Он помнил. Они замолчали, погрузившись в воспоминания.
— Тогда я могла тебя видеть, — первой нарушила молчание Грейс.
— Я мало изменился с тех пор.
— Не повезло тебе, — хмыкнула она.
Возможно ли игнорировать такую женщину, как эта? Или игнорировать то, что она заставляла его чувствовать по отношению к себе? Одно было ясно: если ее полушутливое подтрунивание — лишь способ подстегнуть его интерес, то она явно преуспела там, где многие до нее потерпели поражение.
— Я испытывала благоговейный трепет перед тобой, — призналась Грейс.
— Почему?
— Потому что ты был таким знаменитым и казался таким надменным. Даже в сравнении с другими игроками в поло ты выглядел очень уверенным в себе.
— И на свадьбе тоже?
— Ты напугал меня до полусмерти, — честно призналась она.

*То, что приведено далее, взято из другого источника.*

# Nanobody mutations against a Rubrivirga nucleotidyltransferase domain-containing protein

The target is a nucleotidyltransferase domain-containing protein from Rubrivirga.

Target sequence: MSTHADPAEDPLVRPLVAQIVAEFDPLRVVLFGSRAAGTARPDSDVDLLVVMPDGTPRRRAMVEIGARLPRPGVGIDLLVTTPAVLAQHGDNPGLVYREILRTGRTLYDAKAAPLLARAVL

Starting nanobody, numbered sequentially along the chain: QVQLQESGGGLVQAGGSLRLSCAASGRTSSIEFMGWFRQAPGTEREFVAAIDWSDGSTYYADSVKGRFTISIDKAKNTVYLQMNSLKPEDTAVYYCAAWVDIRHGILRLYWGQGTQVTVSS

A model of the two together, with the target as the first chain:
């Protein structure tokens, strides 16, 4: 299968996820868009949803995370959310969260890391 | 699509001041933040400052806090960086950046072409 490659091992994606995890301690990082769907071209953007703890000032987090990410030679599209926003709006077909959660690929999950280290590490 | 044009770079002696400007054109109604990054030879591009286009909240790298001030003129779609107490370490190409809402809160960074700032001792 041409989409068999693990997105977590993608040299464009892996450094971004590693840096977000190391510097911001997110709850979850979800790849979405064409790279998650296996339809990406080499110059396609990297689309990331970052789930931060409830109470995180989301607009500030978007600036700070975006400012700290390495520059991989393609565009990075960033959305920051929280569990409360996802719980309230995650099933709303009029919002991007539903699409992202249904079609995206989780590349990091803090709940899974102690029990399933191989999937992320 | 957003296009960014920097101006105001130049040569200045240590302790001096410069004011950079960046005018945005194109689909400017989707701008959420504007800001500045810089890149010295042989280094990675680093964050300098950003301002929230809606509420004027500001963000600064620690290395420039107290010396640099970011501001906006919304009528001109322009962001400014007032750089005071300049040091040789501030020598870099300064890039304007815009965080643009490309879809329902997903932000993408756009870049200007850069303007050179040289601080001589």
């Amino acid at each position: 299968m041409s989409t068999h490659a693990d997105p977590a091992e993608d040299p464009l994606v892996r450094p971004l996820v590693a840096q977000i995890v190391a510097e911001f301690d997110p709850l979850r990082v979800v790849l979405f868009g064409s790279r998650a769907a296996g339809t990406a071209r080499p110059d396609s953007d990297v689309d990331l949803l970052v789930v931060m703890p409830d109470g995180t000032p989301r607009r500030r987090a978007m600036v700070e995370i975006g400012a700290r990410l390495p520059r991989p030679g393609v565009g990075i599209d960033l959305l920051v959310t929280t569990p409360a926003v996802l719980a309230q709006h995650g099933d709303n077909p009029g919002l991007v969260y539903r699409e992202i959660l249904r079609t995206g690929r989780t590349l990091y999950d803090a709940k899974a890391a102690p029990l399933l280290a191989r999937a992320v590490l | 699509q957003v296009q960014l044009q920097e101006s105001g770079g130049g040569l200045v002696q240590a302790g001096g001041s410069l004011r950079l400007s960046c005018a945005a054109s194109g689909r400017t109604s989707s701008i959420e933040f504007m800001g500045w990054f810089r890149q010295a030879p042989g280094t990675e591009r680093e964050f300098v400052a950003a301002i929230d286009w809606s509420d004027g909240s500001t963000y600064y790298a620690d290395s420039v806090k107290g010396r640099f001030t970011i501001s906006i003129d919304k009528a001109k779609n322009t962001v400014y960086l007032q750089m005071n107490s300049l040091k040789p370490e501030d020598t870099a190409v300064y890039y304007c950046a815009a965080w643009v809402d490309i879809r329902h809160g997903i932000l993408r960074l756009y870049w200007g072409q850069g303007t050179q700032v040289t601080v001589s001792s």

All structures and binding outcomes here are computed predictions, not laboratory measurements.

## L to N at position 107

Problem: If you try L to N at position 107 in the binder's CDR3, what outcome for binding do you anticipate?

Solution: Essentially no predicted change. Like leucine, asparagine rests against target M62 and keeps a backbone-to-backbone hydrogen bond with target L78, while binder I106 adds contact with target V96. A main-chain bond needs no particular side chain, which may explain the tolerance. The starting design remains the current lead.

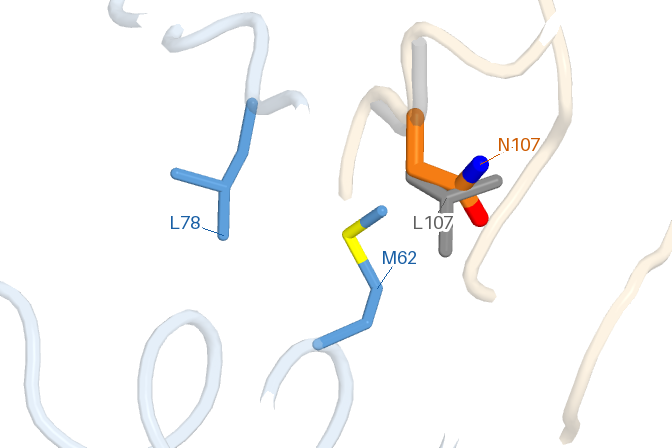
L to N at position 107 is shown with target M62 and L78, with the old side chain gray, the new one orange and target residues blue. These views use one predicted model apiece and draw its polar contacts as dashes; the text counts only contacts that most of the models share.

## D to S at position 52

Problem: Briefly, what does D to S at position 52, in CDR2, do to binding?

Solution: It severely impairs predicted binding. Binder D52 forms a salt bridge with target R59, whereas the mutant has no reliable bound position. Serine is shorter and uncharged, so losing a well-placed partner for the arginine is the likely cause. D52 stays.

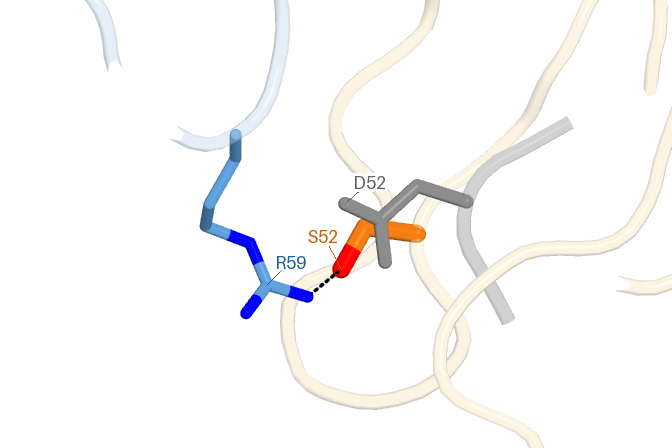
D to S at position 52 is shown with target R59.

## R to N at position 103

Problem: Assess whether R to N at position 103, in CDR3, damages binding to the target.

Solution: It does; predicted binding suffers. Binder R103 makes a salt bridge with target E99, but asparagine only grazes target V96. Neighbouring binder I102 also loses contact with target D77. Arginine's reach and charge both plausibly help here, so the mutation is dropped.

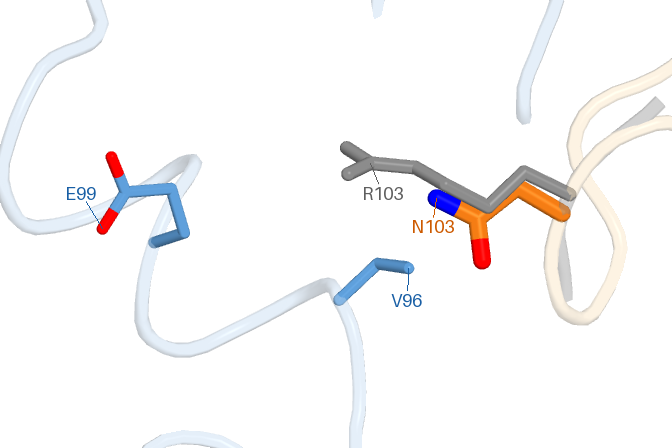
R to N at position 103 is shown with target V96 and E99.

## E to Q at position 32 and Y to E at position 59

Он снова засмеялся, впервые за бог знает сколько лет.
— И что же ты чувствуешь сейчас, снова встретив меня?
— Ну, по крайней мере, на этот раз я тебя не вижу.
— И это помогает?
— Определенно.
Это был смелый, честный ответ, но он не мог не спросить:
— Так ты здесь затем, чтобы продолжить с того места, на котором мы остановились?
— Насколько я помню, — возразила она, — на свадьбе ушла именно я.
— Туше, сеньорита, — признал Начо.
Желание накрыло его обжигающей волной, когда Грейс наклонила голову, словно бросая на него кокетливый взгляд, хотя она, конечно, ничего подобного сделать не могла. Он любил такие словесные перепалки. Ему нравилось, как Грейс позиционировала себя. И ему нравилась сама Грейс. Очень нравилась.
— Что-то не так? — спросила она. — Ты затих…
— Я просто наслаждаюсь прекрасным днем, — ответил он, про себя решив, что удачно перевел разговор на погоду, как это часто делают англичане.
— День действительно прекрасный, — согласилась она.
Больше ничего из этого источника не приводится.